My relationship with the Lord shall be more important than anything else, so should that hour come upon me, I will have peace and rest in Him. I intend to make my relationship with Christ more meaningful than yesterday.

Today I shall love more than I have. I will show more love and appreciation for my family and those around me.

Today I shall forgive and show compassion more than yesterday.

Today I will start spending more precious time with my children. I want to talk to them more, read one more bedtime story, and push the swing five more minutes at the park. I will not just hug them when they go to bed, but kiss them and hug them every morning, because tomorrow is not just another day, but an extra day to show them again how much I love them.

Today I will make sure my husband knows just how much I love him and appreciate him as a husband and a father to my children. I will tell him why I love him and what his friendship means to me. I will be a better friend and a listener.

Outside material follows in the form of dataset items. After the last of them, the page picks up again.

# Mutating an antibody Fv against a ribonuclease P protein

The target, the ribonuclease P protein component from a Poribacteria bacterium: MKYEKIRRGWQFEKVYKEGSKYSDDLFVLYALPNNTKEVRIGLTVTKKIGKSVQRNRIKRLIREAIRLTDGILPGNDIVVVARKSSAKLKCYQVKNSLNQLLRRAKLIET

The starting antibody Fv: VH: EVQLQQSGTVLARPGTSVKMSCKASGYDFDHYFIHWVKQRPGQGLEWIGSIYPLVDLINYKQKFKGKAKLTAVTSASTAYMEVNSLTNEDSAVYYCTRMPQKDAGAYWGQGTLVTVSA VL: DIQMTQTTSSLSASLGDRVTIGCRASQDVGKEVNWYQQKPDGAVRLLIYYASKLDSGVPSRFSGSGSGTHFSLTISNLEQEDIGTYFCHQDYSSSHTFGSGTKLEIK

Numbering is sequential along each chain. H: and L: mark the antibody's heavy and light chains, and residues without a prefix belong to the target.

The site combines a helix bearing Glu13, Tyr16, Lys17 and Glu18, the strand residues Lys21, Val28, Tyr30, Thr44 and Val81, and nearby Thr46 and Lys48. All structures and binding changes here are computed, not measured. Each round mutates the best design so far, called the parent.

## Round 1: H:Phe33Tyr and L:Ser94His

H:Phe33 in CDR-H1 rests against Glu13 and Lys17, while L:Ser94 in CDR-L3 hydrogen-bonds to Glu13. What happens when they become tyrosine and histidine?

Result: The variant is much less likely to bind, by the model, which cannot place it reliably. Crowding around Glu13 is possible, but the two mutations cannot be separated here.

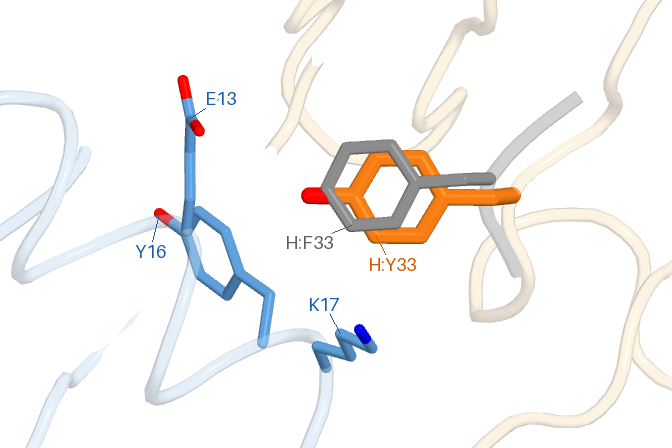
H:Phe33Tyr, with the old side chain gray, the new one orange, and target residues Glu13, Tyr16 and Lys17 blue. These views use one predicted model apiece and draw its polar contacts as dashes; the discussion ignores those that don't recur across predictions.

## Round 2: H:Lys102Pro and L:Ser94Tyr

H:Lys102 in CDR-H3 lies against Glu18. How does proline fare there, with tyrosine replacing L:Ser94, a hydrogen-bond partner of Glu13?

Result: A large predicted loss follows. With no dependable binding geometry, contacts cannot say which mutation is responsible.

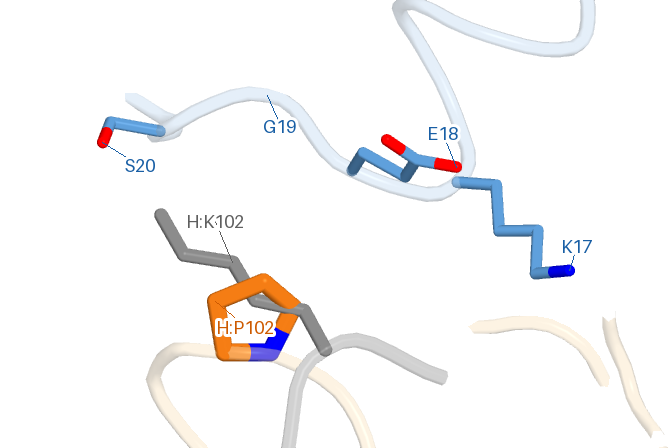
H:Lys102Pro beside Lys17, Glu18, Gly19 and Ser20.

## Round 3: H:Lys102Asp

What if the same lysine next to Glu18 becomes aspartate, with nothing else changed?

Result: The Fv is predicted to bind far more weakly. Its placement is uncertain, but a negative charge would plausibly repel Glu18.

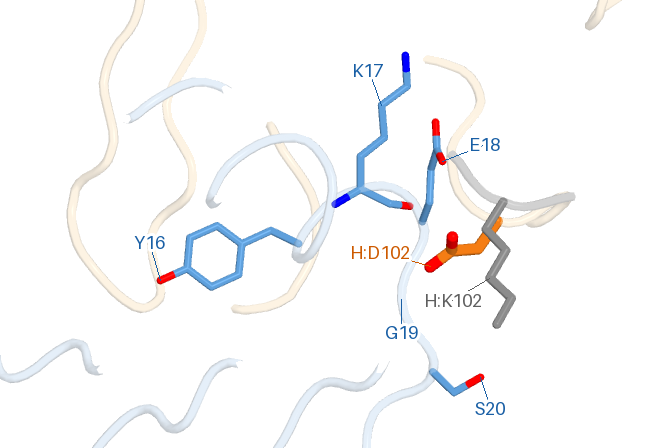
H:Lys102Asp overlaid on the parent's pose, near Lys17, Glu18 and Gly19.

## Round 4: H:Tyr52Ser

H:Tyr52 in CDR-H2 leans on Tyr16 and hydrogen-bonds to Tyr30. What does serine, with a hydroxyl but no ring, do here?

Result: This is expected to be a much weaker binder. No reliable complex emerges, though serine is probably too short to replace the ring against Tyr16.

Today I can't complain about one single solitary thing in my life. Today has been a gift from God. A chance to do all things I would do if it were my last day on earth. Did I love, forgive, cherish and accomplish everything I would do in my last day?

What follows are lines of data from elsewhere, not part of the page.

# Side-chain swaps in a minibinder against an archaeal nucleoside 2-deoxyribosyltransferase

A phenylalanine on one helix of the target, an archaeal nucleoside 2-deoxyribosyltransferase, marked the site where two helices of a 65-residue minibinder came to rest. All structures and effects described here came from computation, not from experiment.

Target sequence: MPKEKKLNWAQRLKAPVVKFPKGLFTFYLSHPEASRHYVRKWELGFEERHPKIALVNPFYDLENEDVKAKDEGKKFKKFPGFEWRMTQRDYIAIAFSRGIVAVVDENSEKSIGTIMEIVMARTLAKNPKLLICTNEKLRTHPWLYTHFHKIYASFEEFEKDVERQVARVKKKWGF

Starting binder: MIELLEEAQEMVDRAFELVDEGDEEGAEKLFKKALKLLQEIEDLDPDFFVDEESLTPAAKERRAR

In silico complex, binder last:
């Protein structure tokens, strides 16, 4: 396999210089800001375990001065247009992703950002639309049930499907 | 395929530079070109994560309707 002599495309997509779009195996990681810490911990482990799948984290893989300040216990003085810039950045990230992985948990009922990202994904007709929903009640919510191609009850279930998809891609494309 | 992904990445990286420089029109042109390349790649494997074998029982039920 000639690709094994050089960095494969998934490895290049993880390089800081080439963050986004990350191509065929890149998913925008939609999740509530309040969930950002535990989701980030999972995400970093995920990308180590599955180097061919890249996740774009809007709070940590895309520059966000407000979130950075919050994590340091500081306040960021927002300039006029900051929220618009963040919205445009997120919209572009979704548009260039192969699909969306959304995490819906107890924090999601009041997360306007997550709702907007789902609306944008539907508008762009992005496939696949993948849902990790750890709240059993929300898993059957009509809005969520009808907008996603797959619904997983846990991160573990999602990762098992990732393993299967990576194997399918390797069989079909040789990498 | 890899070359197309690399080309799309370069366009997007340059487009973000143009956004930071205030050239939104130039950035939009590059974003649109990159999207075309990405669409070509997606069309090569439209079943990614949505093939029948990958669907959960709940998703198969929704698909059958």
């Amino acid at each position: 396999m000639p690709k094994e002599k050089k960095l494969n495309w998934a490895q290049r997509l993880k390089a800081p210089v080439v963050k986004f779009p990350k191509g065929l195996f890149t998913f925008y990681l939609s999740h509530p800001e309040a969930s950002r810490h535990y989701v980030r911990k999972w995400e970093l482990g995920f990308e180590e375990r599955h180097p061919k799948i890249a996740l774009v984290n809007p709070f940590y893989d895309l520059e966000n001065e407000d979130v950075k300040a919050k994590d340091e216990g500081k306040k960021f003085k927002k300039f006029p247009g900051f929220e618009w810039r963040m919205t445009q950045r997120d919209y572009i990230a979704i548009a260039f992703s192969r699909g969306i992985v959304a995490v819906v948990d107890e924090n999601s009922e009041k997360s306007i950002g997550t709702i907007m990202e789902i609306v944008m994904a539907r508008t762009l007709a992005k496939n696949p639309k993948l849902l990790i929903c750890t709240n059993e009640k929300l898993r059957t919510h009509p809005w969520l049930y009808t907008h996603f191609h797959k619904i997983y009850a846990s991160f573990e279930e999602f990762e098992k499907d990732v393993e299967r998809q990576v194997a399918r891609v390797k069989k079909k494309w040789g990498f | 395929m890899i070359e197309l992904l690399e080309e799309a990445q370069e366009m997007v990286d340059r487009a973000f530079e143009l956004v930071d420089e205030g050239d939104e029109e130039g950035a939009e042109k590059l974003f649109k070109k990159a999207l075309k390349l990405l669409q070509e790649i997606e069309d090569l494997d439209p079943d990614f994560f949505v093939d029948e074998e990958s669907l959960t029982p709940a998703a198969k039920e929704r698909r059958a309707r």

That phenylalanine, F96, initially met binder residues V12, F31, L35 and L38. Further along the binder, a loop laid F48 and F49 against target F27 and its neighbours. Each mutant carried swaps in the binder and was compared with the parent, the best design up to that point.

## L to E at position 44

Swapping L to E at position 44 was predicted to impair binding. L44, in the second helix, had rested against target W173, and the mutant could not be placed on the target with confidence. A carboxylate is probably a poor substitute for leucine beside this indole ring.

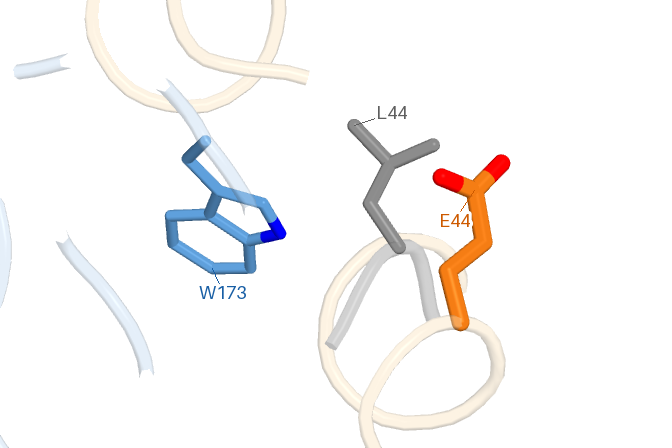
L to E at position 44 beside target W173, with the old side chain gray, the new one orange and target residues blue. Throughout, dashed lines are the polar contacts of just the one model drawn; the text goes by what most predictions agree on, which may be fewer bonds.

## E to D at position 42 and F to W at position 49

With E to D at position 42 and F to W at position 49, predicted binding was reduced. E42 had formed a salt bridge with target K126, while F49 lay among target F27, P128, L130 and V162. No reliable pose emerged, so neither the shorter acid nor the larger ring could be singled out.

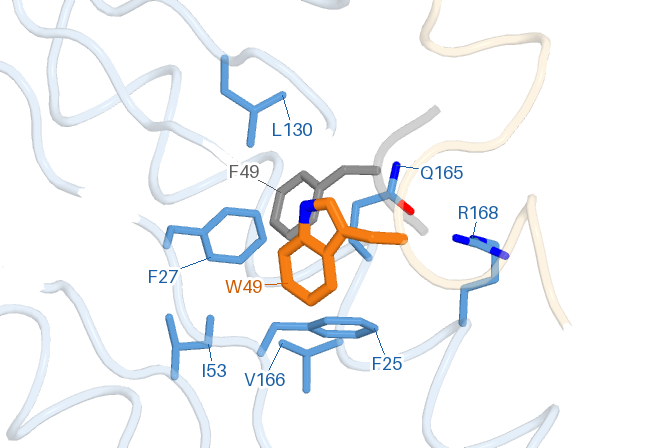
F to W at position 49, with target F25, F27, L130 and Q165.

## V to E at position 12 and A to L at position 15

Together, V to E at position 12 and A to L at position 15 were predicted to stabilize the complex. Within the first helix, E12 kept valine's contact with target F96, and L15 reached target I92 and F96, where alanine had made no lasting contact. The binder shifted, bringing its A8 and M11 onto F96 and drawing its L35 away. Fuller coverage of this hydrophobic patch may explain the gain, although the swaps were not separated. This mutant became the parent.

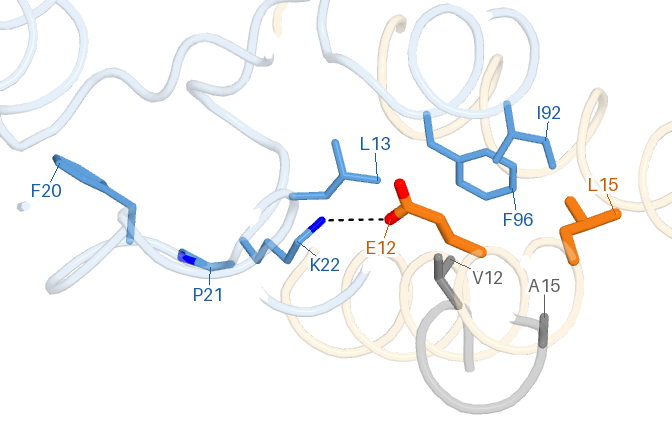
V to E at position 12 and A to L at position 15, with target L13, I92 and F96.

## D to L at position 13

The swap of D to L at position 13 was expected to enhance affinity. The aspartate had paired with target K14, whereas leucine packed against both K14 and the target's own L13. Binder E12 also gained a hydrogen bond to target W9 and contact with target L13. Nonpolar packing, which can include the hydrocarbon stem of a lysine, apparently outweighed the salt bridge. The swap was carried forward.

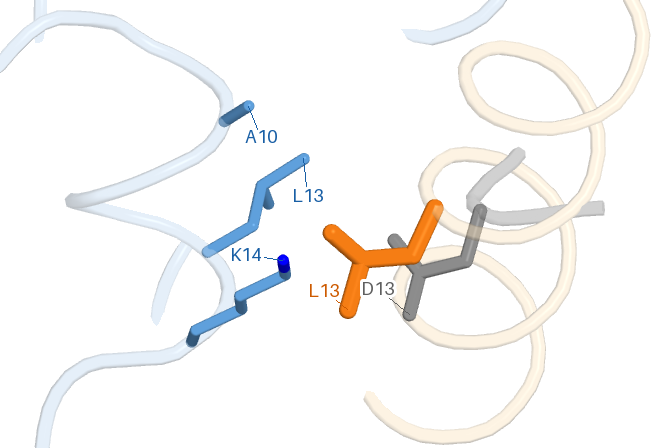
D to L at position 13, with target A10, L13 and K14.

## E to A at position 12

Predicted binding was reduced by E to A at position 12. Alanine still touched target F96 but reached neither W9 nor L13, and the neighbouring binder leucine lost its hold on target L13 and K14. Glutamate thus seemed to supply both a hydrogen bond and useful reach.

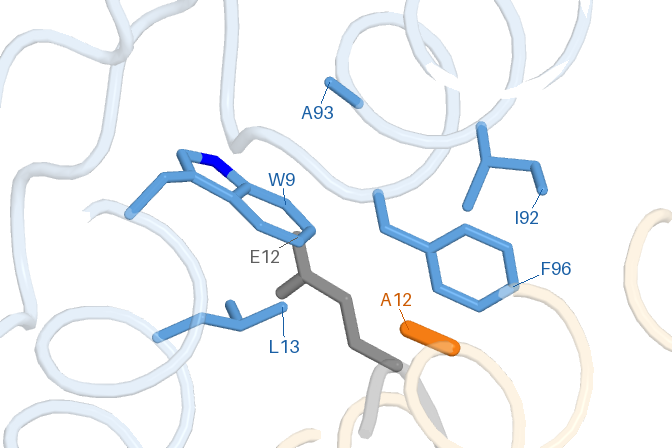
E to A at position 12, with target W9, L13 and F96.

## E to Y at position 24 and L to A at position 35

Sure, I have my list of things to do before I die! There are many summits awaiting my arrival! Many I shall never reach. As I lay my head on my pillow tonight, I can only see one summit ahead that matters most to me. This trail leads closer to Jesus Christ and what kind of impression and legacy have I left to my family and friends.

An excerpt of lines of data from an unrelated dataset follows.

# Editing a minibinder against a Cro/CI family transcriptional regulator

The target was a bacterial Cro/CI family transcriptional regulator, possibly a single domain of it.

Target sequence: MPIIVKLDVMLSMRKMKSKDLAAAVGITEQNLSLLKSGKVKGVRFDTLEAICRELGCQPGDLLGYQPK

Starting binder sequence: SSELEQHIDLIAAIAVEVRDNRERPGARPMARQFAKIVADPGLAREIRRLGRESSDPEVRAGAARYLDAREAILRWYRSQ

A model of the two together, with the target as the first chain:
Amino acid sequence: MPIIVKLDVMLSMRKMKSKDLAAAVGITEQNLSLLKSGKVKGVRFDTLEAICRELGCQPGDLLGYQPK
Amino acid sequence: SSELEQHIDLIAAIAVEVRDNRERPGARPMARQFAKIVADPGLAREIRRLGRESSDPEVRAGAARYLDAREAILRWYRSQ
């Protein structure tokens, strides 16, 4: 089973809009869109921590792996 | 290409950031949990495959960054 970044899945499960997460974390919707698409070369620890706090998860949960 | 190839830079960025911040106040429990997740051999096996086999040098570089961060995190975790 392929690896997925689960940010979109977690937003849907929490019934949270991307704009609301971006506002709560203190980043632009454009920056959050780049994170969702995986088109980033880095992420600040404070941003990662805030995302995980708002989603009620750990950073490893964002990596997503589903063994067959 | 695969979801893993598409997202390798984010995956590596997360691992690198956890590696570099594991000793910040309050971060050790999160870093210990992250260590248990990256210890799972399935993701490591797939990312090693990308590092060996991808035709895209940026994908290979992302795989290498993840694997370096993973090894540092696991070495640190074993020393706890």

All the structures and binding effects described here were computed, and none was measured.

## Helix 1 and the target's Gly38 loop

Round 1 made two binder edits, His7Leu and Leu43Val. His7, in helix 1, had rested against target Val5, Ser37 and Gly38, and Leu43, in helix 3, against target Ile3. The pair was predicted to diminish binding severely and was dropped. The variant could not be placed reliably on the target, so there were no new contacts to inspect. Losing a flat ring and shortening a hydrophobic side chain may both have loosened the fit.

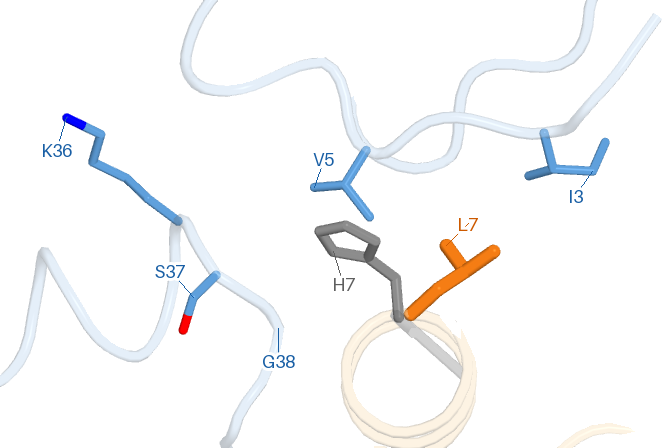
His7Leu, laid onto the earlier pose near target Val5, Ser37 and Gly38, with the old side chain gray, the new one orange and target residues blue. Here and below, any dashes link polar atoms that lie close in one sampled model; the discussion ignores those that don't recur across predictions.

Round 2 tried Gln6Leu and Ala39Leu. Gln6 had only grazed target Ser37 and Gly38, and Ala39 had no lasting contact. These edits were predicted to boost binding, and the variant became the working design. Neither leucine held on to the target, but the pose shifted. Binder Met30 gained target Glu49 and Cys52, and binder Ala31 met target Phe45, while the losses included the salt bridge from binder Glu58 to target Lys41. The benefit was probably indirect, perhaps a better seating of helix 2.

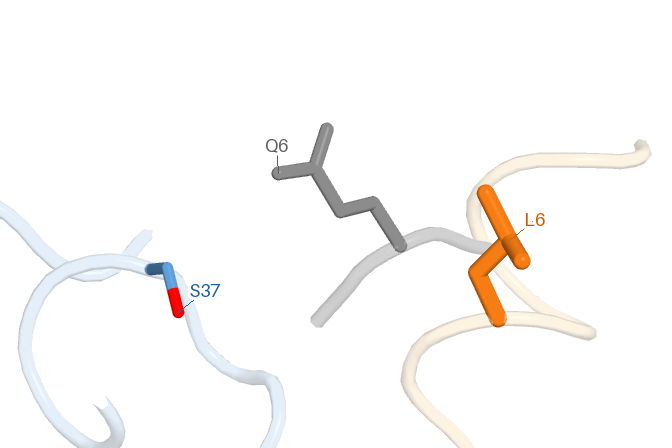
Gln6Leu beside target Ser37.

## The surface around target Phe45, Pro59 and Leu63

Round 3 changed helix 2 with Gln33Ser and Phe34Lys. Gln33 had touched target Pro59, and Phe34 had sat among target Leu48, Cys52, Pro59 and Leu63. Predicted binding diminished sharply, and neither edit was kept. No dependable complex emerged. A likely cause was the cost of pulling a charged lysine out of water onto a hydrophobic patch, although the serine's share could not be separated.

In my dying hour, I don't want to glory in my own earthly achievements, but what I have done for eternity....that I have loved and cherished all that God wanted me to.

4 comments:

HOPE said...

This speaks volumes to the heart. It is amazing....how just a few months ago..I was thinking these same thoughts as my mammogram showed..."suspicious abnormalities"...I began to ponder these very thoughts of how I want to leave this world.
As dad says..I want people to look into my casket and say..HE loved and lived for the LORD Jesus Christ his Saviour. Not, what great worldly accomplishments I've made. Just...a faithful, thankful, servant of the LORD who is so worthy of our time and praise.
My prayers are with this woman and her family..and my sweet grandaughter who will be impressed by this event for the rest of her life.
Thank you for writing such a wonderful post about life and death and the importance of knowing Jesus Christ as our Saviour. What PEACE comes at times like this.
HUGS...

~~Deby said...

Beautiful post that I can relate too. My younger brother has brain cancer..has had two surgeries at UW....and it has come back...
my mom died almost two years ago of metastasize Breast cancer to her brain...
Loss and Grief are hard..but God is so much bigger...your friend is blessed to have you..and praying for your daughter on this journey
Deby

HOPE said...

HAPPY BIRTHDAY! Trail Hiker!!
I pray that today is blessed and the cares of life are put to rest in peace with the LORD.
We love you!

Anonymous said...

Wow, that was such a good reminder for me! Thank you for sharing it here. I wish I would have known it was your birthday, and here I missed it. I guess it is like me missing you, pretty awful!!! Miss you girl, thanks for encouraging me and challenging me even though we are miles and miles apart.